Challenge no.58

A New Mood in Ein Mahel

Roni Ben Efrat interviews Wehbe Badarneh, Manager of the Workers Advice Center (WAC) in Nazareth

- Out of your experience defending the rights of the Arab jobless, what would you say is different about the case of Ein Mahel?

Most of the cases we've handled till now involved individuals or groups. For example: a worker or group of workers who were unjustly classified as refusers and who came to us because they'd been stripped of their unemployment benefits. With Ein Mahel, though, it's the case of an entire village, about three hundred families. Here a community has been cheated by the employment service in a wholesale, cunning way just because they are Arabs. In our political lexicon we call that "apartheid".
Ein Mahel became a workers' village after Israel confiscated most of its lands in the course of the years. Recently it's become a major focus of unemployment with about 480 people out of work. The employment service - I assume in cahoots with the Treasury - decided on a simple solution: Instead of finding work for them, just reclassify them as refusers.

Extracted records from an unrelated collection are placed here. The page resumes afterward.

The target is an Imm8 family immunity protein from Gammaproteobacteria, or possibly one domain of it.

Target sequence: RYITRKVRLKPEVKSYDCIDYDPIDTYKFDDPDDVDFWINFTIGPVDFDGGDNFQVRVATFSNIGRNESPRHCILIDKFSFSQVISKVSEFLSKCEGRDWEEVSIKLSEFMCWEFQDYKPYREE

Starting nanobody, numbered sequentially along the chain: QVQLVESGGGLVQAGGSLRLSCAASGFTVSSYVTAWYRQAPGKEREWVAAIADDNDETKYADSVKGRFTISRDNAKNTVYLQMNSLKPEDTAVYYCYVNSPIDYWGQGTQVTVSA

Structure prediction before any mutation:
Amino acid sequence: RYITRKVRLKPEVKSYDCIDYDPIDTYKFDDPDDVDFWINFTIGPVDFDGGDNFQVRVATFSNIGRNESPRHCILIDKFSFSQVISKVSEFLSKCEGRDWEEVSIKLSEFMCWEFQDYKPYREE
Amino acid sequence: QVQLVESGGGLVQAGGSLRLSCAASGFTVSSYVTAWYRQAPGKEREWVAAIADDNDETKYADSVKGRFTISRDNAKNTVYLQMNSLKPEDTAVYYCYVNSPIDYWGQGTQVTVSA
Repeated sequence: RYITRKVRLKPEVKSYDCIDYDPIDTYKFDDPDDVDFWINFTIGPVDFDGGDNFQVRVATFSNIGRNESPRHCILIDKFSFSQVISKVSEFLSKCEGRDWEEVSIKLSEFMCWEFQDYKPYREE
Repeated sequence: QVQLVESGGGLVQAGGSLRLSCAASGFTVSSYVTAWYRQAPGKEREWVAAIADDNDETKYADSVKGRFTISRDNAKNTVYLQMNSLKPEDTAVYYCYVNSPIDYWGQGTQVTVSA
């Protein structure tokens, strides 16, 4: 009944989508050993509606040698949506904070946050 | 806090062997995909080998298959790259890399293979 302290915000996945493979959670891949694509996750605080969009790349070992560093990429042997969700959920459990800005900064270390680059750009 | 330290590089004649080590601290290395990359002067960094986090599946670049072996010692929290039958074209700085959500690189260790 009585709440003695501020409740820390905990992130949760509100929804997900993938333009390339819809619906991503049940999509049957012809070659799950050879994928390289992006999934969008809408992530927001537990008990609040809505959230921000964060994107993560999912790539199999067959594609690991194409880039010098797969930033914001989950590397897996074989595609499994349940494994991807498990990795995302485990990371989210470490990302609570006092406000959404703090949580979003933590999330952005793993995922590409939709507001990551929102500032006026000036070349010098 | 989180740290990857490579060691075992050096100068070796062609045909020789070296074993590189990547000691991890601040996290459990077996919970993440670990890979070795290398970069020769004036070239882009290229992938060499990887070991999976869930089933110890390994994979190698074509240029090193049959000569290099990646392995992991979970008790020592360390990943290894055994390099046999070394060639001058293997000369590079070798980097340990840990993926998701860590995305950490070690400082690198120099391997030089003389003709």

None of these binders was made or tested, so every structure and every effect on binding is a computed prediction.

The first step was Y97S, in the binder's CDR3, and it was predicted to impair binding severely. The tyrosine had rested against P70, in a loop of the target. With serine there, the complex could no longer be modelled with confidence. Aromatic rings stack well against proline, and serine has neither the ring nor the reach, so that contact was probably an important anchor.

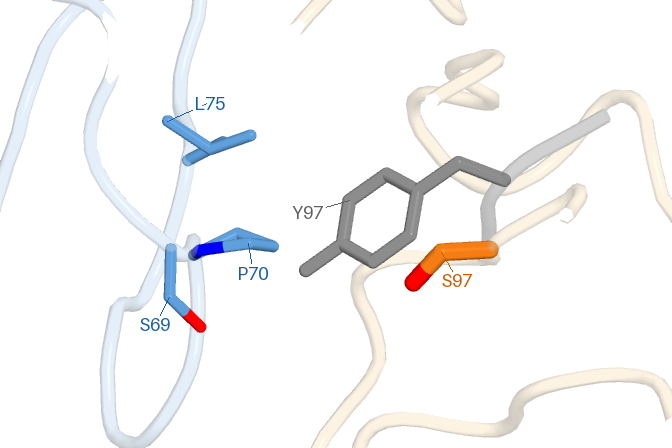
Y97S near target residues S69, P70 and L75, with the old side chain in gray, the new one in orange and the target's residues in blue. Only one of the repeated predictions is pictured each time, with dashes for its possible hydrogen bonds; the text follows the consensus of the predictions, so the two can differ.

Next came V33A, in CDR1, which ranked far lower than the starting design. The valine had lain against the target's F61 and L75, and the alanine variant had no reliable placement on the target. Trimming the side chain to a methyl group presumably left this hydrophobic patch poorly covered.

- How did you learn about this?

Within two months the employment bureau registered 200 refusals. This coincided with the transfer of the Ein Mahel workers from the bureau in Arab Nazareth to the one in Jewish Upper Nazareth. There they segregated the Arabs. (See article.) We suspected something fishy, and together with the workers, we began tracking the work-places the bureau was sending them to. Most of these turned out to be fictive. The purpose seemed to be to wear the jobless down, so they'd stop looking. We made contact with a journalist from Yediot Aharonot, someone with good connections to government offices. She checked and confirmed our suspicions: the workers of Ein Mahel have been victims of bureaucratic fraud.
On October 9, two weeks before the article came out in Yediot, we called for a meeting at our office in Nazareth. The invitation went out to all the unemployed in the area, but those who came were mostly from Ein Mahel. We saw that they were furious. We suggested they set up a committee of the village unemployed and begin to wage a public struggle with our help.

- Is it true that this is the first time that unemployed Arab workers in Israel have organized an action committee?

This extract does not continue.